Stored dataset items:
_ _ _ _ _

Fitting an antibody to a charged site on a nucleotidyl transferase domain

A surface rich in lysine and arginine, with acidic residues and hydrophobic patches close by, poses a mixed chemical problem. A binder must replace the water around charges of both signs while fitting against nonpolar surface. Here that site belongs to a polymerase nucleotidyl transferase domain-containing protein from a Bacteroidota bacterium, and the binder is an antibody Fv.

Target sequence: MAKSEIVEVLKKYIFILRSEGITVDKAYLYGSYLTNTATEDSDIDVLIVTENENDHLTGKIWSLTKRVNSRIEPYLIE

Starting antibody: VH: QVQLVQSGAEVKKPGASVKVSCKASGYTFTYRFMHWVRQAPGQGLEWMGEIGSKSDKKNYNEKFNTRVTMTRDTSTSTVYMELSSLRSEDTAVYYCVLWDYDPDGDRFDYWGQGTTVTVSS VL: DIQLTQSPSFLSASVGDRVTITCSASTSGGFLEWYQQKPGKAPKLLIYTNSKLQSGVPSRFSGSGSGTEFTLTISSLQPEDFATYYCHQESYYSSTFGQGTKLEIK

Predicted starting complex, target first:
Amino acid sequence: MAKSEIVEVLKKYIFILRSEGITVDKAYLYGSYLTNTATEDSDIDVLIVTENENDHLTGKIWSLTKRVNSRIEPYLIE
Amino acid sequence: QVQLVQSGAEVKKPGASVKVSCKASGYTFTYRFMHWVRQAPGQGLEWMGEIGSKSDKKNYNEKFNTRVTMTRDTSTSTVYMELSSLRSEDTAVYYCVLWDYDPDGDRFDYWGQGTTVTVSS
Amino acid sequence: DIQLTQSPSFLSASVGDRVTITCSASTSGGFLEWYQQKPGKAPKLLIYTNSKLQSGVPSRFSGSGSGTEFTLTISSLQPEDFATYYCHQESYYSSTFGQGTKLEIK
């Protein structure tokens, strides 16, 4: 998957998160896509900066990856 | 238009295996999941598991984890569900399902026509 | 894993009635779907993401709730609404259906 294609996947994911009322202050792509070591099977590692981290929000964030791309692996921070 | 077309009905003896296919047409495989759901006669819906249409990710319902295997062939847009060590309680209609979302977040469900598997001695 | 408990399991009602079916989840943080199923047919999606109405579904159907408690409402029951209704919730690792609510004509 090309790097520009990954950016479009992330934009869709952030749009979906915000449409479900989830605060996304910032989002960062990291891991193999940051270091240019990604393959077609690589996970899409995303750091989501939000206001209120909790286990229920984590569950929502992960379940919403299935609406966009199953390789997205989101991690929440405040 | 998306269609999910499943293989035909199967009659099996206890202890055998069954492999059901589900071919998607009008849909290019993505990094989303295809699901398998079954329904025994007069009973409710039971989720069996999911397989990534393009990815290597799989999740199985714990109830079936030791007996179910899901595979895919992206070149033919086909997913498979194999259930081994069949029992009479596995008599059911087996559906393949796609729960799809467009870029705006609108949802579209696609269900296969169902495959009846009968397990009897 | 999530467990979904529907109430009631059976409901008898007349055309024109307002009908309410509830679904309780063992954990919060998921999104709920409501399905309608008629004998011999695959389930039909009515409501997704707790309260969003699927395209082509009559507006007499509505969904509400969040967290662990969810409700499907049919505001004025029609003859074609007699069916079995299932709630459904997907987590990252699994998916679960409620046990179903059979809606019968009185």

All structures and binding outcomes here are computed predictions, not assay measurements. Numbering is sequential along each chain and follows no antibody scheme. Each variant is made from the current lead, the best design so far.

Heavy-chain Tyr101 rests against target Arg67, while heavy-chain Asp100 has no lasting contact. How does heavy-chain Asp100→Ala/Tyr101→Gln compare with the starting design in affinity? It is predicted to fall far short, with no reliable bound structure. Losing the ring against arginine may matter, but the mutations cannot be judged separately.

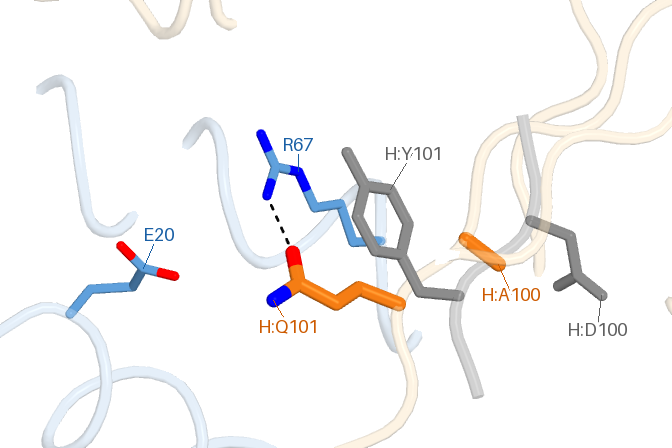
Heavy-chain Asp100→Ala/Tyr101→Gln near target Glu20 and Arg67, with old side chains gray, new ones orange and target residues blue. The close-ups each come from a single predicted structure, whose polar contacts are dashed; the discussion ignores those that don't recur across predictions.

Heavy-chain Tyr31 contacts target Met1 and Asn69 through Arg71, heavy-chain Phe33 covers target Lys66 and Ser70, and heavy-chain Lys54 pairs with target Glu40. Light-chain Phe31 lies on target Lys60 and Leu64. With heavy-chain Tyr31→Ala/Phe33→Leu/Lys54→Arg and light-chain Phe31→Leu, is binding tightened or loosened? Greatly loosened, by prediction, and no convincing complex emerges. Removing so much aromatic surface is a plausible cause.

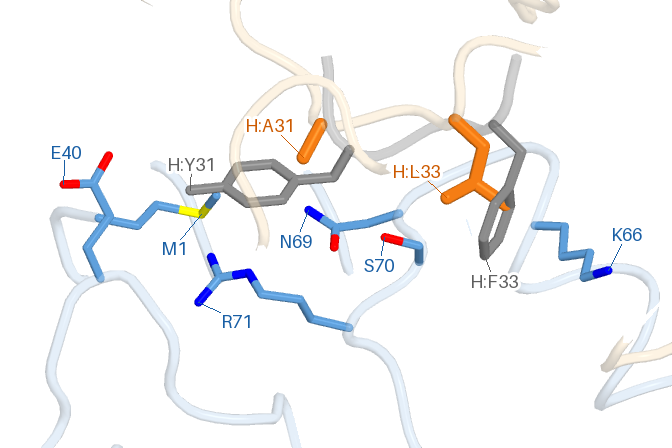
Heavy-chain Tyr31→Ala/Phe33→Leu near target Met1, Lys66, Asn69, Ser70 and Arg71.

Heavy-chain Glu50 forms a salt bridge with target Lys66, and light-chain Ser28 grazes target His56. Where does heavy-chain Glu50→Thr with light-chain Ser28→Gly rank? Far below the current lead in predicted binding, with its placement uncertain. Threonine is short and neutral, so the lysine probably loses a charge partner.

_ _ _ _ _

__TASK REQUIREMENTS__. What you return must match, line for line, the data from the line containing "Heavy-chain Tyr31→Ala/Phe33→Leu near" to its end, both ends included.

__RESULT OF THIS EXERCISE__.
Heavy-chain Tyr31→Ala/Phe33→Leu near target Met1, Lys66, Asn69, Ser70 and Arg71.

Heavy-chain Glu50 forms a salt bridge with target Lys66, and light-chain Ser28 grazes target His56. Where does heavy-chain Glu50→Thr with light-chain Ser28→Gly rank? Far below the current lead in predicted binding, with its placement uncertain. Threonine is short and neutral, so the lysine probably loses a charge partner.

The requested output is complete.